▶ _TASK INSTRUCTIONS_
Note each line in the data holding the string "rested" and report it.

▶ _EXTRACTED ENTRIES_
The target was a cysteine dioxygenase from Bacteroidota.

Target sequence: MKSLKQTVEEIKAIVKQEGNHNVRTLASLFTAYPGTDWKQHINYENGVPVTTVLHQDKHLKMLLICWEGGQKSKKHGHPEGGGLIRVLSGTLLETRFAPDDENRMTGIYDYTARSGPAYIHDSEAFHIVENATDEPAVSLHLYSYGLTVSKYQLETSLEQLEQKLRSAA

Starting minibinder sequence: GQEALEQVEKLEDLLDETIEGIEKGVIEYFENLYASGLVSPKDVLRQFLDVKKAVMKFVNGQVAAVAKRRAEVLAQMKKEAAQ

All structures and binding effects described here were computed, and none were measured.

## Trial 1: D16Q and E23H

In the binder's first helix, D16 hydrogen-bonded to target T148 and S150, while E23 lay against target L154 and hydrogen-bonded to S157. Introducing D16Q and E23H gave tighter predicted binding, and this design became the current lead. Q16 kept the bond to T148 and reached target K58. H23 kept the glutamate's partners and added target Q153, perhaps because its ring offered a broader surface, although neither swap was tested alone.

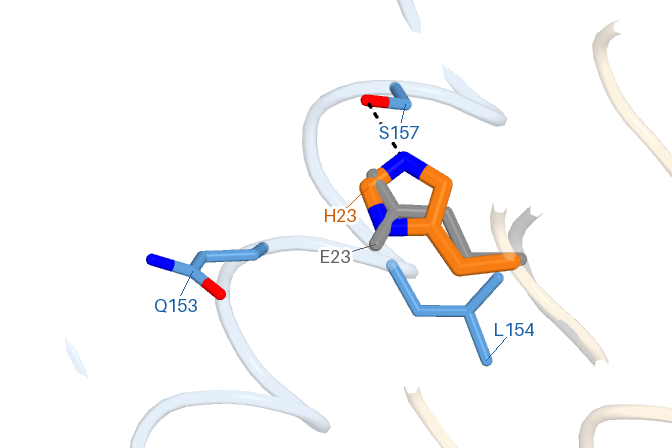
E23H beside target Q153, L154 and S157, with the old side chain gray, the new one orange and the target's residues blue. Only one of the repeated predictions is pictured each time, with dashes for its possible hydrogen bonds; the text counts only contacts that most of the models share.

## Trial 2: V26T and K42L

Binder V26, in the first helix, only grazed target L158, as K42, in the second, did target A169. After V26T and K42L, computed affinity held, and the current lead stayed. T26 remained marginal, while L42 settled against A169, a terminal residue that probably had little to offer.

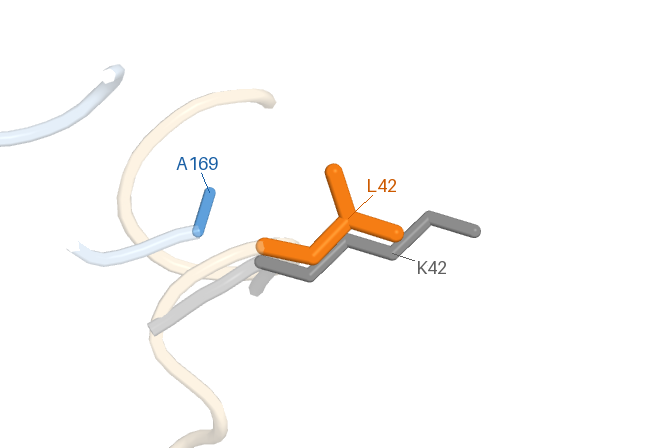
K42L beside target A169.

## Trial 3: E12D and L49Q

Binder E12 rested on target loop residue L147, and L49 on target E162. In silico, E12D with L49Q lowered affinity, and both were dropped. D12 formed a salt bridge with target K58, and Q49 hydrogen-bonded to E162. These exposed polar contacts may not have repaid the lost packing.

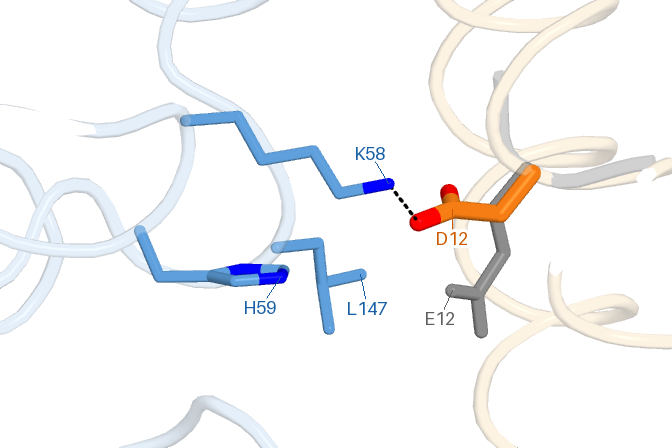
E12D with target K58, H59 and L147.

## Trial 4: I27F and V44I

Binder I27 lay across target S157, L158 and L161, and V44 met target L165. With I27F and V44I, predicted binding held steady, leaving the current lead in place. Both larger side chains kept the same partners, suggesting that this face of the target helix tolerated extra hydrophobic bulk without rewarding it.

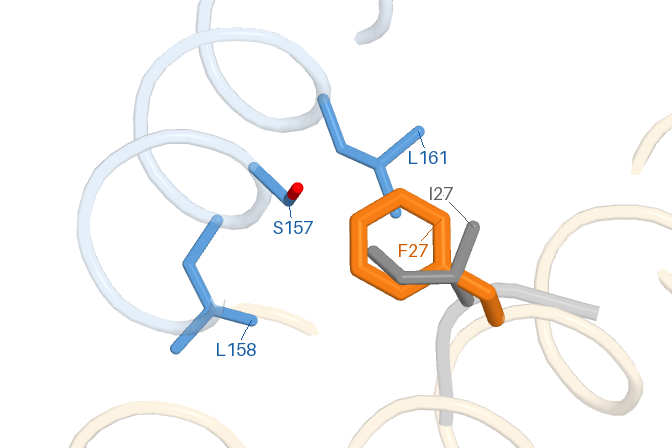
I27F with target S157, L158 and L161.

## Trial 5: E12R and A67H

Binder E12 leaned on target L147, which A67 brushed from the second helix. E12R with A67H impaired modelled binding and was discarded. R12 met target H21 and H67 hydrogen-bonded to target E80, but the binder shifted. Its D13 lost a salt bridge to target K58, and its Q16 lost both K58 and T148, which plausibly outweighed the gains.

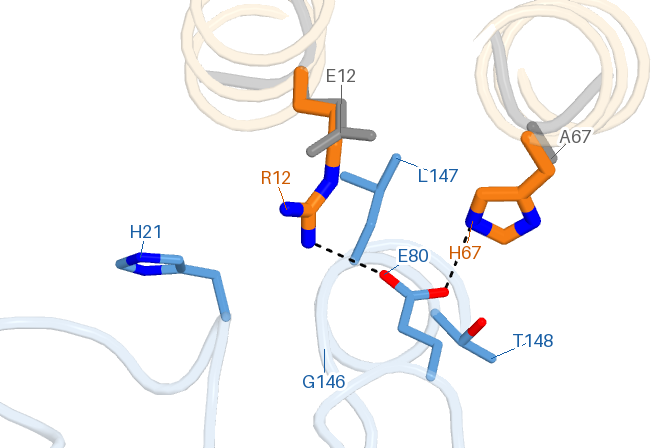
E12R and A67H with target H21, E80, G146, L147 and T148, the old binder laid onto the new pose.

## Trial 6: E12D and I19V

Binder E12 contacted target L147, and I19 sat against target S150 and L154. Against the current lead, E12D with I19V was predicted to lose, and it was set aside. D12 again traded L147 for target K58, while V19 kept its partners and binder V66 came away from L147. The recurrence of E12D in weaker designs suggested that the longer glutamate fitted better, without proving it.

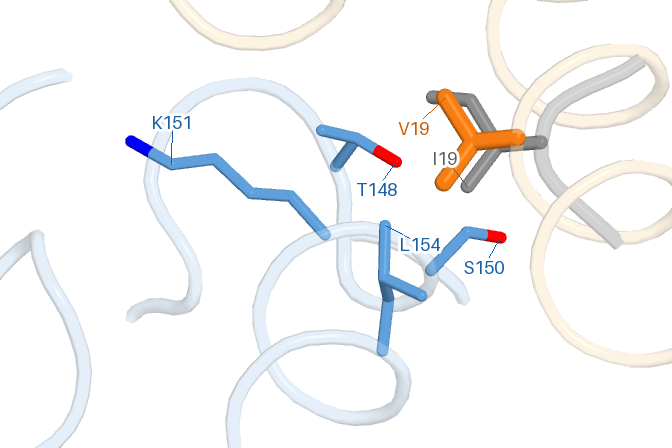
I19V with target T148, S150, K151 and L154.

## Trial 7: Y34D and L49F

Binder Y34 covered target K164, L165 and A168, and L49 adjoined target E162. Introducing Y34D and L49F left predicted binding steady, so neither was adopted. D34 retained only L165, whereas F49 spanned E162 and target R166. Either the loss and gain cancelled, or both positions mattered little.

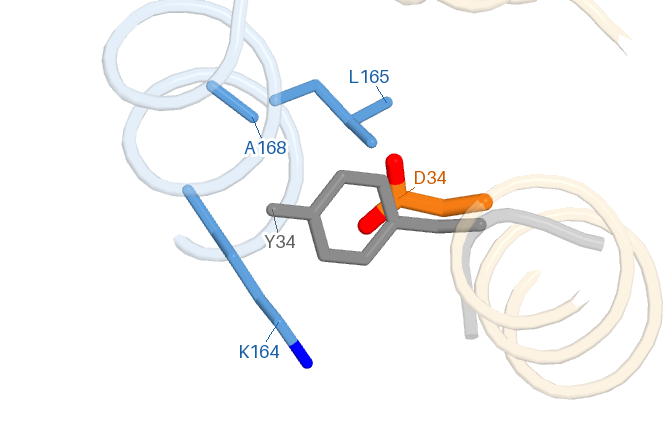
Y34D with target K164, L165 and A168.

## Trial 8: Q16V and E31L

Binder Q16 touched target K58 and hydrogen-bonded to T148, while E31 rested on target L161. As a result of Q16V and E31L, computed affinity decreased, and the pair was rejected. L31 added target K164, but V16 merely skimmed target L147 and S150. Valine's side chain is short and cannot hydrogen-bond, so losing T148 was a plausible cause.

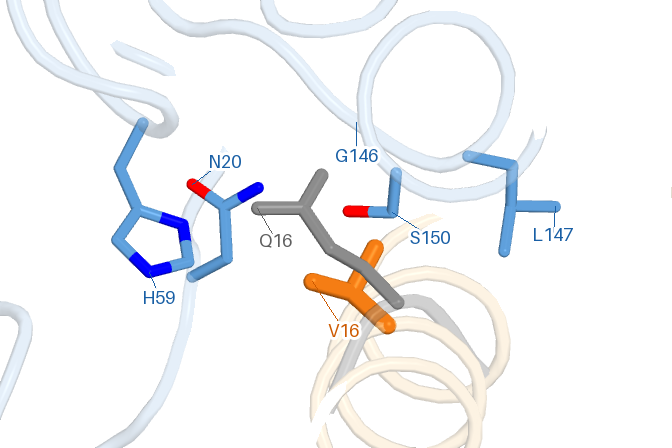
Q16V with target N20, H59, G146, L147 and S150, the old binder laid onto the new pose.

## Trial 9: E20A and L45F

▶ _THE ANSWER_
Binder E12 rested on target loop residue L147, and L49 on target E162. In silico, E12D with L49Q lowered affinity, and both were dropped. D12 formed a salt bridge with target K58, and Q49 hydrogen-bonded to E162. These exposed polar contacts may not have repaid the lost packing.
Binder Q16 touched target K58 and hydrogen-bonded to T148, while E31 rested on target L161. As a result of Q16V and E31L, computed affinity decreased, and the pair was rejected. L31 added target K164, but V16 merely skimmed target L147 and S150. Valine's side chain is short and cannot hydrogen-bond, so losing T148 was a plausible cause.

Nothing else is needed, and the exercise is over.